Generally speaking, the worst thing to do is to iterate rows.
I can't see a totally iteration free solution (by "iteration free" I mean, "without explicit iterations in python". Of course, any solution would have iterations anyway. But some may have iterations made under the hood, by the internal code of pandas or numpy, which are way faster).
But you could at least try to iterate over account numbers rather than rows (there are certainly less account numbers than rows. Otherwise you wouldn't need those computation any way).
For example, you could compute the threshold of "abnormal" average like this
for no in data.ACCOUNTNO.unique():
f=data.ACCOUNTNO==no # True/False series of rows matching this account
cs=data[f].average.cumsum() # Cumulative sum of 'average' column for this account
num=f.cumsum() # Numerotation of rows for this account
data.loc[f, 'lastavr']=cs/num
After that, column 'lastavr' contains what your variable lastaverage would worth in your code. Well, not exactly: your variable doesn't count current row, while mine does. We could have computed (cs-data.average)/(num-1)
instead of cs/num
to have it your way. But what for? The only thing you do with this is compare to current df.average. And data.average>(cs-data.average)/(num-1)
iff data.average>cs/num
. So it is simpler that way, and it avoids special case for 1st row
Then, once you have that new column (you could also just use a series, without adding it as a column. A little bit like I did for cs
and num
which are not columns of data
), it is simply a matter of
pb = (data.average<data.lastavr) & (data.LASTREAD>0)

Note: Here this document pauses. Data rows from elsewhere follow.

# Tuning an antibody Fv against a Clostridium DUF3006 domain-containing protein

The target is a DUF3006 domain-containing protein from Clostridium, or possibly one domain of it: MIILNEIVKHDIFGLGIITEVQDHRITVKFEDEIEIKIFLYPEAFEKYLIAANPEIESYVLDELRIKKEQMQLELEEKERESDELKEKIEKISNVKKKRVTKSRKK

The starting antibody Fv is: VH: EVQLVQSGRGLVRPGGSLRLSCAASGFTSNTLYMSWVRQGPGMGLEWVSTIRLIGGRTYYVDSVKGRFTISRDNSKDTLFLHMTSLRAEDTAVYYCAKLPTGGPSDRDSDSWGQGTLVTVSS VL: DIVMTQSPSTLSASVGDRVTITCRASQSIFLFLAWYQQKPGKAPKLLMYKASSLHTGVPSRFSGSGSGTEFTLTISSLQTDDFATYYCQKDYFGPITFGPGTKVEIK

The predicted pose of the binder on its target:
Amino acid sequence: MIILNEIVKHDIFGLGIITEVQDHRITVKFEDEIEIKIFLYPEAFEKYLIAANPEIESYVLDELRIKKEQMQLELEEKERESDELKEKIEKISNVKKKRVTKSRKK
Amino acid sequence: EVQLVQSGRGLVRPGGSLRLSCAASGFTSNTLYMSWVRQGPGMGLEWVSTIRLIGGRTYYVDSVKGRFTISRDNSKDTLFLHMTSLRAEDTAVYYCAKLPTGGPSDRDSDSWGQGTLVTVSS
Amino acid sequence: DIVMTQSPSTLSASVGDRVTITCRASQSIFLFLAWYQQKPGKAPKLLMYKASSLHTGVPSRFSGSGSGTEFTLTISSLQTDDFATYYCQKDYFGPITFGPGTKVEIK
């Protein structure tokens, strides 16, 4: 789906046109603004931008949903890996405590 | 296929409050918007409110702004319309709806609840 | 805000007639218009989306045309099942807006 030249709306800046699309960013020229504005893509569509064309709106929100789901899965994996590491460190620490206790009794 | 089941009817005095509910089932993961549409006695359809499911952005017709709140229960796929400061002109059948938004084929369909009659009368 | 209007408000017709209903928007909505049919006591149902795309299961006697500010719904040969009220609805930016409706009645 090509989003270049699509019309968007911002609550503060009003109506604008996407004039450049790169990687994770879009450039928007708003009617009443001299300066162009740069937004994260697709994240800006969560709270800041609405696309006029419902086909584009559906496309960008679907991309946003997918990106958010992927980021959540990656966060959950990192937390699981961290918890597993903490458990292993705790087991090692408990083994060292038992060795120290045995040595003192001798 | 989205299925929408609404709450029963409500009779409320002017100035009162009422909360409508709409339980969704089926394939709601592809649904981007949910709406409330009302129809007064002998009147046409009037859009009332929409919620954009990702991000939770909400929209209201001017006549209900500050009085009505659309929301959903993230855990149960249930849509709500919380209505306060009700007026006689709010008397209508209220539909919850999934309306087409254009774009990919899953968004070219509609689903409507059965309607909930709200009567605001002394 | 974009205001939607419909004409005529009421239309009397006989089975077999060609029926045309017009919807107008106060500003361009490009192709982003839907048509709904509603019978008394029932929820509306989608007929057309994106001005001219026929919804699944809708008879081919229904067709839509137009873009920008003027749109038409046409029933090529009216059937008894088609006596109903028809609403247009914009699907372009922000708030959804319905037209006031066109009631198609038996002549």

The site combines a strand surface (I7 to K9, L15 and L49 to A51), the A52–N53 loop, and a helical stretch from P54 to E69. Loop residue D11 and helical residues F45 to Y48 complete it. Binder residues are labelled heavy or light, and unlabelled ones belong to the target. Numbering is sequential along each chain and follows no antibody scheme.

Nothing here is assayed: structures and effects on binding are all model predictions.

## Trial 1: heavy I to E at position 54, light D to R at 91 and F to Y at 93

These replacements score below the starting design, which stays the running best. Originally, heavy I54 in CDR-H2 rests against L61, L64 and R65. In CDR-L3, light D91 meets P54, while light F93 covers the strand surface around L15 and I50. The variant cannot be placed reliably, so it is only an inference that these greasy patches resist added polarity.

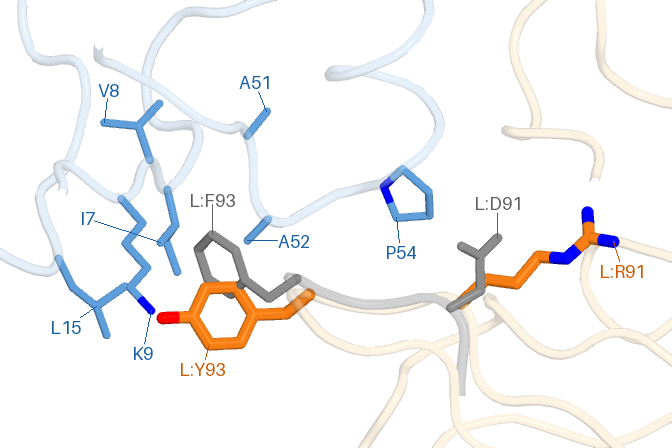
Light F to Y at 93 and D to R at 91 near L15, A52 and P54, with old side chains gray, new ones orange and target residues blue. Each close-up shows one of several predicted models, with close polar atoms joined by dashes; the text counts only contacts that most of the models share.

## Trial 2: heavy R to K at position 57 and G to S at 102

data.loc[pb,'label']='abnormal'
data.loc[pb,'problem']='error'
Note that the fact that I don't have a way to avoid the iteration over ACCOUNTNO, doesn't mean that there isn't one. In fact, I am pretty sure that with lookup
or some combination of join/merge/groupby
there could be one. But it probably doesn't matter much, because you have probably way less ACCOUNTNO than you have rows. So my remaining loop is probably negligible.